Winner of the Man Booker Prize and the National Book Critics Circle Award for Fiction
In the ruthless arena of King Henry VIII's court, one man dares to gamble his life to win the king's favor and ascend to the heights of political power.
[Mantel] has reversed the appeal of these towering rivals of the Tudor period, that fecund breeding ground of British historical fiction as the American Civil War is of ours … Cromwell is the picaresque hero of the novel — tolerant, passionate, intellectually inquisitive, humane. We follow his winding quest in vivid present-tense flashbacks, drawn up from his own prodigious memory … Although Mantel adopts none of the archaic fustian of so many historical novels — the capital letters, the antique turns of phrase — her book feels firmly fixed in the 16th century … Thomas Cromwell remains a controversial and mysterious figure. Mantel has filled in the blanks plausibly, brilliantly. Wolf Hall has epic scale but lyric texture. Its 500-plus pages turn quickly, winged and falconlike.

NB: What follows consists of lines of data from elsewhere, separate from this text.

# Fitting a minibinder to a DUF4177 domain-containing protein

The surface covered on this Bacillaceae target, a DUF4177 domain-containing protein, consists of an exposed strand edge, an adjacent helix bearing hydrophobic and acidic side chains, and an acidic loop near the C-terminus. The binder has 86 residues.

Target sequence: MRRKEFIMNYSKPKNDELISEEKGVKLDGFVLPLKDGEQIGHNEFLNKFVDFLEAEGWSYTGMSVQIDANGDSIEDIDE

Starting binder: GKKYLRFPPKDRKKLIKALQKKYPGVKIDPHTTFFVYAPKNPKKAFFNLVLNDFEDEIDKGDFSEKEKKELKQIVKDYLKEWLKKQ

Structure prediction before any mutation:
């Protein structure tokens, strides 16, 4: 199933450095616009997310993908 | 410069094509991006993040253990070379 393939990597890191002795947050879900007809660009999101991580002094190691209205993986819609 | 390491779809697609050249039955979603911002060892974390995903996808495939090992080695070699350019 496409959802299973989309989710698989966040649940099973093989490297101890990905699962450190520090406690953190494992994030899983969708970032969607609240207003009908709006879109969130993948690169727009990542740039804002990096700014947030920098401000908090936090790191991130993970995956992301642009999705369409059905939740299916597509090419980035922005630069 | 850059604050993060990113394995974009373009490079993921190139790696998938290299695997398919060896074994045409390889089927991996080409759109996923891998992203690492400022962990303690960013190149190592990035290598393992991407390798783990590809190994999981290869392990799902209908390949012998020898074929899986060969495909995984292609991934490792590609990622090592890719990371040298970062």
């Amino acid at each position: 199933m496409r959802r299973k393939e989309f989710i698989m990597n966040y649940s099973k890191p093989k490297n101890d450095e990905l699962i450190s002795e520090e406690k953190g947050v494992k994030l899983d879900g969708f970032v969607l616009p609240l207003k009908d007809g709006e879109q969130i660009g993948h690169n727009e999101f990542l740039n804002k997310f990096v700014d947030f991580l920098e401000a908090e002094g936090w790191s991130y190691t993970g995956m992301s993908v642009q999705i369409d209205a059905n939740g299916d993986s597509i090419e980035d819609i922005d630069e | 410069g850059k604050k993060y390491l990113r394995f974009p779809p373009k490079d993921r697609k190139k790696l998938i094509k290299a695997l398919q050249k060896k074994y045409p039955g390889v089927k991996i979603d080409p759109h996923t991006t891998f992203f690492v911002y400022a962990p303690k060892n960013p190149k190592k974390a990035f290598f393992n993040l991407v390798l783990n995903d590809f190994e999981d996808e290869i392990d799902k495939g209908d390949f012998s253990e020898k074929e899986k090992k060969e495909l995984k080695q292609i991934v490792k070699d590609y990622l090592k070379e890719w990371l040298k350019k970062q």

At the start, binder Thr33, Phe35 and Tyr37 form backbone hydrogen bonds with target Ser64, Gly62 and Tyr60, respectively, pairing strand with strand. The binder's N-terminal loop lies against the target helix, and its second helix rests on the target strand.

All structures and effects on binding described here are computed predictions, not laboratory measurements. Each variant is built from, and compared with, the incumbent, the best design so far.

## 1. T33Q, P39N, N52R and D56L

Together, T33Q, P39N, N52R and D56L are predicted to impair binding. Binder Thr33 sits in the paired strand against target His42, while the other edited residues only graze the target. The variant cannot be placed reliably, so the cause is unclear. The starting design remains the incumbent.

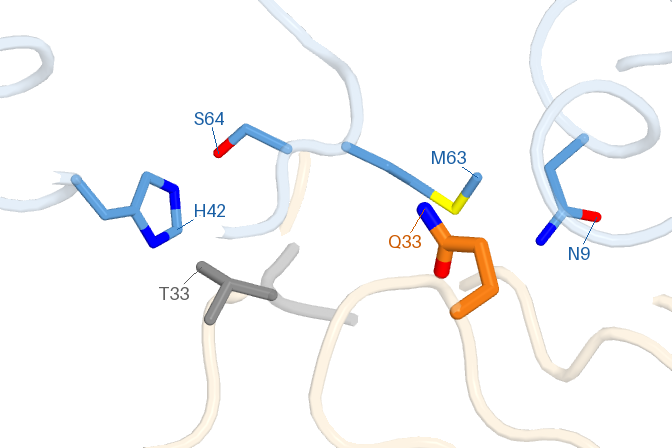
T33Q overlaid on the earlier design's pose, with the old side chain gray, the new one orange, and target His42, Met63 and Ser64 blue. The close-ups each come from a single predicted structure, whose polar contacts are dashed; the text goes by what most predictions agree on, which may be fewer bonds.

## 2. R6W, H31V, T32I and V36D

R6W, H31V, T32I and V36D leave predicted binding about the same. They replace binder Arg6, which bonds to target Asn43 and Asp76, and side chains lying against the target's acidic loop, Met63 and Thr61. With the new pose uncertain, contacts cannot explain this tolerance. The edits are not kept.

Ms. Mantel takes an extremely contemporary approach to Cromwell by appreciating his toughness, his keen political instincts, his financial acumen and his intimate knowledge of the workings of power. Almost unimaginable, in the midst of Henry’s impetuousness, Anne’s ambition and More’s self-righteous condescension, Cromwell emerges as the most sympathetic member of the wolf pack that populates Wolf Hall … Her book’s main characters are scorchingly well rendered. And their sharp-clawed machinations are presented with nonstop verve in a book that can compress a wealth of incisiveness into a very few well-chosen words … Deft and diabolical as they are, Ms. Mantel’s slyly malicious turns of phrase would count for little more than banter if they could not succinctly capture the important struggles that have set her characters to talking. But she is able to place Cromwell on plausibly familiar terms with royalty and on a fair moral footing with More, that paragon of self-sacrifice.

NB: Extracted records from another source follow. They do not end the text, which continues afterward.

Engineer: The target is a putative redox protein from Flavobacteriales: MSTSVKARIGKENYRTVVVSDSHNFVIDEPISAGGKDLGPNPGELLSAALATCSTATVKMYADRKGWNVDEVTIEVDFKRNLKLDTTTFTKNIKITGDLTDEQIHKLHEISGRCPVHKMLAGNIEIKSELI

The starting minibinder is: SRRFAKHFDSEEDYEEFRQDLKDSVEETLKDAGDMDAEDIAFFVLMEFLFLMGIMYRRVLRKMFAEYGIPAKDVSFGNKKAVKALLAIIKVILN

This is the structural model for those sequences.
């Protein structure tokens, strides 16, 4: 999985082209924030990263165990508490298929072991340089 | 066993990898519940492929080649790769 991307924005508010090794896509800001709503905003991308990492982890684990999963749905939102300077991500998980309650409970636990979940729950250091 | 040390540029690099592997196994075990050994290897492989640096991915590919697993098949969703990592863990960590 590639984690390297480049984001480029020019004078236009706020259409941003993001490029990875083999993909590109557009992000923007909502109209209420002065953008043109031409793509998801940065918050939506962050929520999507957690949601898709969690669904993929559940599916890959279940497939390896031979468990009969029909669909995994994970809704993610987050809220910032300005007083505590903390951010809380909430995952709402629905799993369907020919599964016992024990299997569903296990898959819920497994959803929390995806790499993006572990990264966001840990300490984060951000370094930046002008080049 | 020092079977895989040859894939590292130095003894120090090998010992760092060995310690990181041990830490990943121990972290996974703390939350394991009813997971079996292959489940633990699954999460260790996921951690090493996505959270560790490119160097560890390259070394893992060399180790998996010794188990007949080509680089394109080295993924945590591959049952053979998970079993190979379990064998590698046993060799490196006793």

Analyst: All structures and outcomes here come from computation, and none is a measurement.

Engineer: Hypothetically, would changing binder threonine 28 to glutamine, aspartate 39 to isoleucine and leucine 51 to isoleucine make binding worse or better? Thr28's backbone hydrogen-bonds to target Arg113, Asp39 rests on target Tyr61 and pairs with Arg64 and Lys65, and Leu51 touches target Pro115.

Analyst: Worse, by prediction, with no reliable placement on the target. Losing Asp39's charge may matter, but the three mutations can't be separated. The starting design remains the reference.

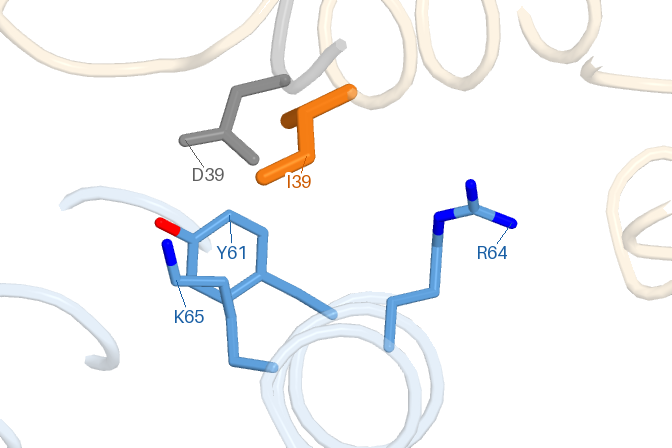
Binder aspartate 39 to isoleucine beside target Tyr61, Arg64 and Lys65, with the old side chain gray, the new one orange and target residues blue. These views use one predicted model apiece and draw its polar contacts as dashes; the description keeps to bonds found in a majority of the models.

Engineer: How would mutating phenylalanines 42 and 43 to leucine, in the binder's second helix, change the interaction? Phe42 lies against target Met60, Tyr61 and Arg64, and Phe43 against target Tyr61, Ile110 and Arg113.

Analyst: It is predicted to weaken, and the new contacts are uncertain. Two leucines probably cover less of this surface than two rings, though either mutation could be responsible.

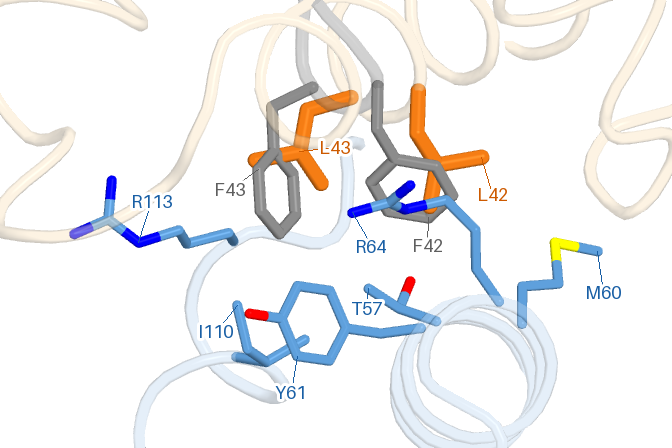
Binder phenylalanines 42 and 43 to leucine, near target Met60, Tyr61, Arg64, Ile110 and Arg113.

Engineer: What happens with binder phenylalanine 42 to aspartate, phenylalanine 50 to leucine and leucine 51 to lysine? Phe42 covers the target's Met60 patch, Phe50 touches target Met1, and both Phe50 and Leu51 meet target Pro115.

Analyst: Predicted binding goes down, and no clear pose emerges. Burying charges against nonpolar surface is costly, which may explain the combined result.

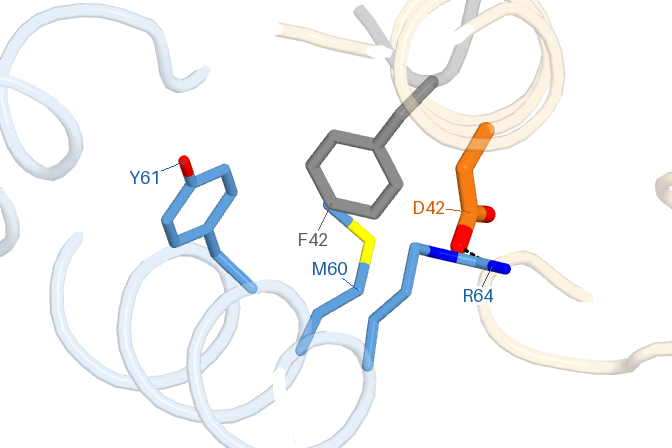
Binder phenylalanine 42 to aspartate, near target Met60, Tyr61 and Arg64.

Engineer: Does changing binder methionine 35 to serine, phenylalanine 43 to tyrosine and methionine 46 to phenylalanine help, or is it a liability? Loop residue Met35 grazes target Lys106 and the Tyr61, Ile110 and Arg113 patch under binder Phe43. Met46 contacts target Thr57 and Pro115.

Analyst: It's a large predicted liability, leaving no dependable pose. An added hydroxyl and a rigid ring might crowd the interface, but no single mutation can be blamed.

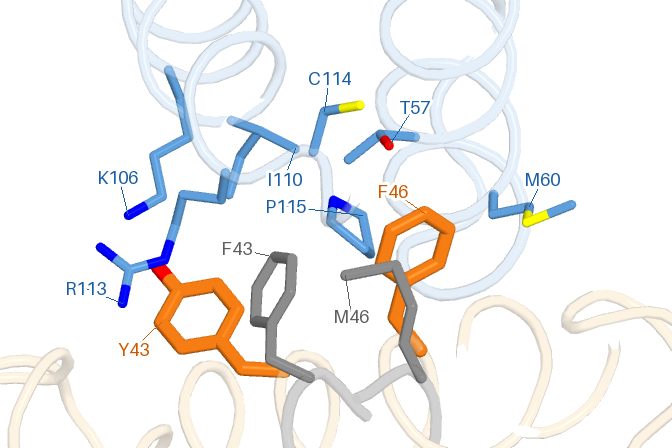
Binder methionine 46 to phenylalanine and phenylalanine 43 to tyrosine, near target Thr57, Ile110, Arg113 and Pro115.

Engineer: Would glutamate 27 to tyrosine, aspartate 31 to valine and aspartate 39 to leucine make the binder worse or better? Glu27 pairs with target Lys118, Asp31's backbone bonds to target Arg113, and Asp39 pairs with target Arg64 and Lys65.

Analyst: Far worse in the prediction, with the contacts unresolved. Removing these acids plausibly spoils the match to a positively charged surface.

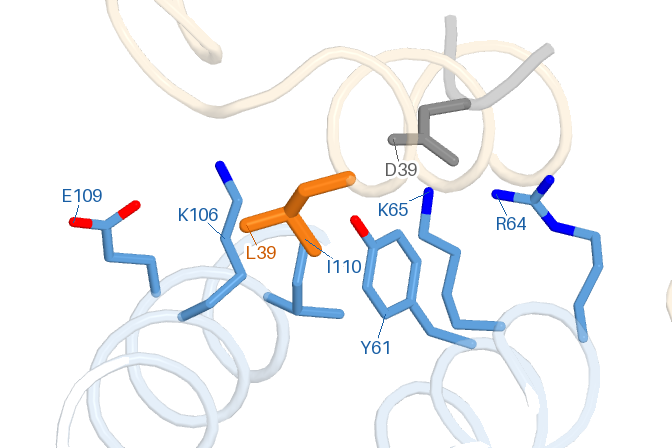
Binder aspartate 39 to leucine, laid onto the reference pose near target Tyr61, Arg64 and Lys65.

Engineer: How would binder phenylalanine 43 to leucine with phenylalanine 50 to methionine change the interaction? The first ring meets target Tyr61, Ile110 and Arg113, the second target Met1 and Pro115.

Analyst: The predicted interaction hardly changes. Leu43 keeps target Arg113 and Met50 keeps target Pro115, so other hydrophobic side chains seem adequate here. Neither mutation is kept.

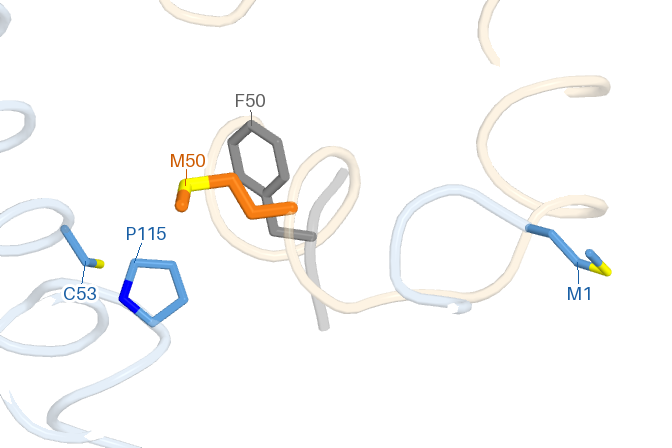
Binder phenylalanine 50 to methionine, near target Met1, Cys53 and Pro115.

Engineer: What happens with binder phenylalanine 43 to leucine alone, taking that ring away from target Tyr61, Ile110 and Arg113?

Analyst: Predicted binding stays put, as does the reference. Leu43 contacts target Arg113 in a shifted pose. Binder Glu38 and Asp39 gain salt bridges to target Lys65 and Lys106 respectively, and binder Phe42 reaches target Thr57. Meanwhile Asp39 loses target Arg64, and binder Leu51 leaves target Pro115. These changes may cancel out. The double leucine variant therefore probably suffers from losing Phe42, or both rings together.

Hilary Mantel’s Wolf Hall is a startling achievement, a brilliant historical novel focused on the rise to power of a figure exceedingly unlikely, on the face of things, to arouse any sympathy at all … Cromwell’s actual life story is, in its way, a somberly fascinating one. But it is not the story that Hilary Mantel has chosen to relate. The Cromwell of Wolf Hall has some of the qualities that his enemies feared and detested—toughness, wiliness, worldliness—but as Mantel depicts them, they are qualities in the service of survival, success, and even a measure of decency in a cruel and indecent world … This is a novel too in which nothing is wasted, and nothing completely disappears.